Instructions to follow => Set down exactly the lines of the listing below, please, beginning with the first and ending with the line that holds "Folding the sequences".

Source material =>
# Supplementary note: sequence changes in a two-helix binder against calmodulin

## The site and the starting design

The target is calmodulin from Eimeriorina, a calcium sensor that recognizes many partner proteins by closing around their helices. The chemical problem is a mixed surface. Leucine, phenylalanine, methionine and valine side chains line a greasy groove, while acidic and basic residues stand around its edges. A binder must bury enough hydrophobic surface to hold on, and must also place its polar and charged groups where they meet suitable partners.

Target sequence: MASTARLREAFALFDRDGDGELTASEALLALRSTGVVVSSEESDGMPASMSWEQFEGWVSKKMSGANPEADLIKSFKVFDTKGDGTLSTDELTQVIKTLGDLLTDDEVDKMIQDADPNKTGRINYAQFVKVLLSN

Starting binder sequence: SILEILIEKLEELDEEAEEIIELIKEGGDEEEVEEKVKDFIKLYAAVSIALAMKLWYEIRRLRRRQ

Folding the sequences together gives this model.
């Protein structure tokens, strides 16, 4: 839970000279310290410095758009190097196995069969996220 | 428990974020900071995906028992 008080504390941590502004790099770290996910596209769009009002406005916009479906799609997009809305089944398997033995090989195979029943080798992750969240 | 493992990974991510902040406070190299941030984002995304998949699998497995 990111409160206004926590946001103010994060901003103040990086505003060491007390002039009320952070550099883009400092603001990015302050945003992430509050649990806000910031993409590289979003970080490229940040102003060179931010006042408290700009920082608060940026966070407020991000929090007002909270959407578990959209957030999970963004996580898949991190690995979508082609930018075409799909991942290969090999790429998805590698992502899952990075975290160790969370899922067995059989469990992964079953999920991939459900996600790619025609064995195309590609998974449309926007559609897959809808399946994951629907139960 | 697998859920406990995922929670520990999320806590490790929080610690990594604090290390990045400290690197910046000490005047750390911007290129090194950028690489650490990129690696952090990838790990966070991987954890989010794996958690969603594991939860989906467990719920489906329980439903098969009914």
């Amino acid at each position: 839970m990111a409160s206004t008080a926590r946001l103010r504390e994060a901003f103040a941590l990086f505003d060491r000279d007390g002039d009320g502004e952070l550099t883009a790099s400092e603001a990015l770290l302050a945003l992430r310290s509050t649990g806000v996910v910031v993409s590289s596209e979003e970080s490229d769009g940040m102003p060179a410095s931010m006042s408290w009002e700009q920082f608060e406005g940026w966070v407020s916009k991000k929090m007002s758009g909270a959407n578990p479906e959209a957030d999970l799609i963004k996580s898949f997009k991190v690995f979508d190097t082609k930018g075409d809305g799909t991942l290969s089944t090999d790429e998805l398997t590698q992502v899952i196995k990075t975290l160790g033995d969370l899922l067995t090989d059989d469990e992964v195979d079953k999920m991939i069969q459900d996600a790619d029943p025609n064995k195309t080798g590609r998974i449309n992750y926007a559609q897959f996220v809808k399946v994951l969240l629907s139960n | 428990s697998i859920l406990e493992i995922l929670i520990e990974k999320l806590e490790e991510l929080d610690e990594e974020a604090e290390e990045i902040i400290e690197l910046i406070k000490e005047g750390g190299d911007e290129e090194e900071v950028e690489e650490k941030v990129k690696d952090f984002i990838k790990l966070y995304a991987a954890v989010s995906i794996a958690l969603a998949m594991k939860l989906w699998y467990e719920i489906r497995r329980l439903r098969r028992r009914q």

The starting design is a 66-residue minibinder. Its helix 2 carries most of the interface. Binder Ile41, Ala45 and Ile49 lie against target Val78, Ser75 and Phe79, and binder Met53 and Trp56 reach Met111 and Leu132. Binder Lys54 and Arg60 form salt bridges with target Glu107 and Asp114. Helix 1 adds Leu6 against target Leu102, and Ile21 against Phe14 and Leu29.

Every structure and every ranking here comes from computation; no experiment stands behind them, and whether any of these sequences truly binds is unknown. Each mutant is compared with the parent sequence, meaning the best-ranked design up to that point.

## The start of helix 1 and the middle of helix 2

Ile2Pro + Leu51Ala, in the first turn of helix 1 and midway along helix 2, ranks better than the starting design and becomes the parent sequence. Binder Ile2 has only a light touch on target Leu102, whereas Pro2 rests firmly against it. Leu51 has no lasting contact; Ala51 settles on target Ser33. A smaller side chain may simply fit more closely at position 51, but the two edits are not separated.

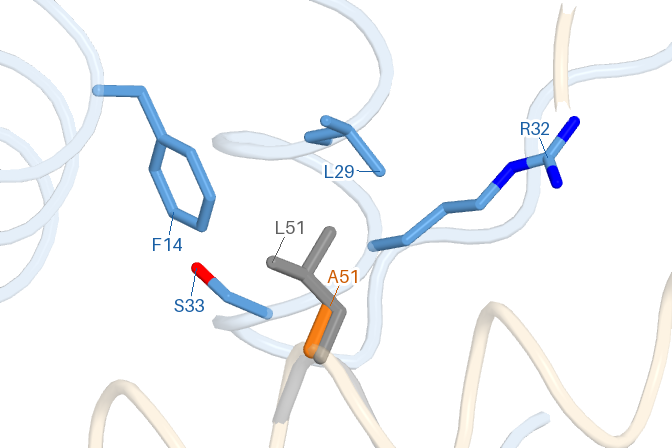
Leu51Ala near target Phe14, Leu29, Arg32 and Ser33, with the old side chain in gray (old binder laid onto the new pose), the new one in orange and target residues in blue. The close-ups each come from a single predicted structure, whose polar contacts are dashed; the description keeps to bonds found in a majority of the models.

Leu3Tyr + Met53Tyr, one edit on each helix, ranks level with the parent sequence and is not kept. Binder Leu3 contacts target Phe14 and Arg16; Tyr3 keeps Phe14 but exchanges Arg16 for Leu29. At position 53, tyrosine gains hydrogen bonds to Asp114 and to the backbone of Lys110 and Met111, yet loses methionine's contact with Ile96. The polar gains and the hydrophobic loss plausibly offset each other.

Response to the task =>
# Supplementary note: sequence changes in a two-helix binder against calmodulin

## The site and the starting design

The target is calmodulin from Eimeriorina, a calcium sensor that recognizes many partner proteins by closing around their helices. The chemical problem is a mixed surface. Leucine, phenylalanine, methionine and valine side chains line a greasy groove, while acidic and basic residues stand around its edges. A binder must bury enough hydrophobic surface to hold on, and must also place its polar and charged groups where they meet suitable partners.

Target sequence: MASTARLREAFALFDRDGDGELTASEALLALRSTGVVVSSEESDGMPASMSWEQFEGWVSKKMSGANPEADLIKSFKVFDTKGDGTLSTDELTQVIKTLGDLLTDDEVDKMIQDADPNKTGRINYAQFVKVLLSN

Starting binder sequence: SILEILIEKLEELDEEAEEIIELIKEGGDEEEVEEKVKDFIKLYAAVSIALAMKLWYEIRRLRRRQ

Folding the sequences together gives this model.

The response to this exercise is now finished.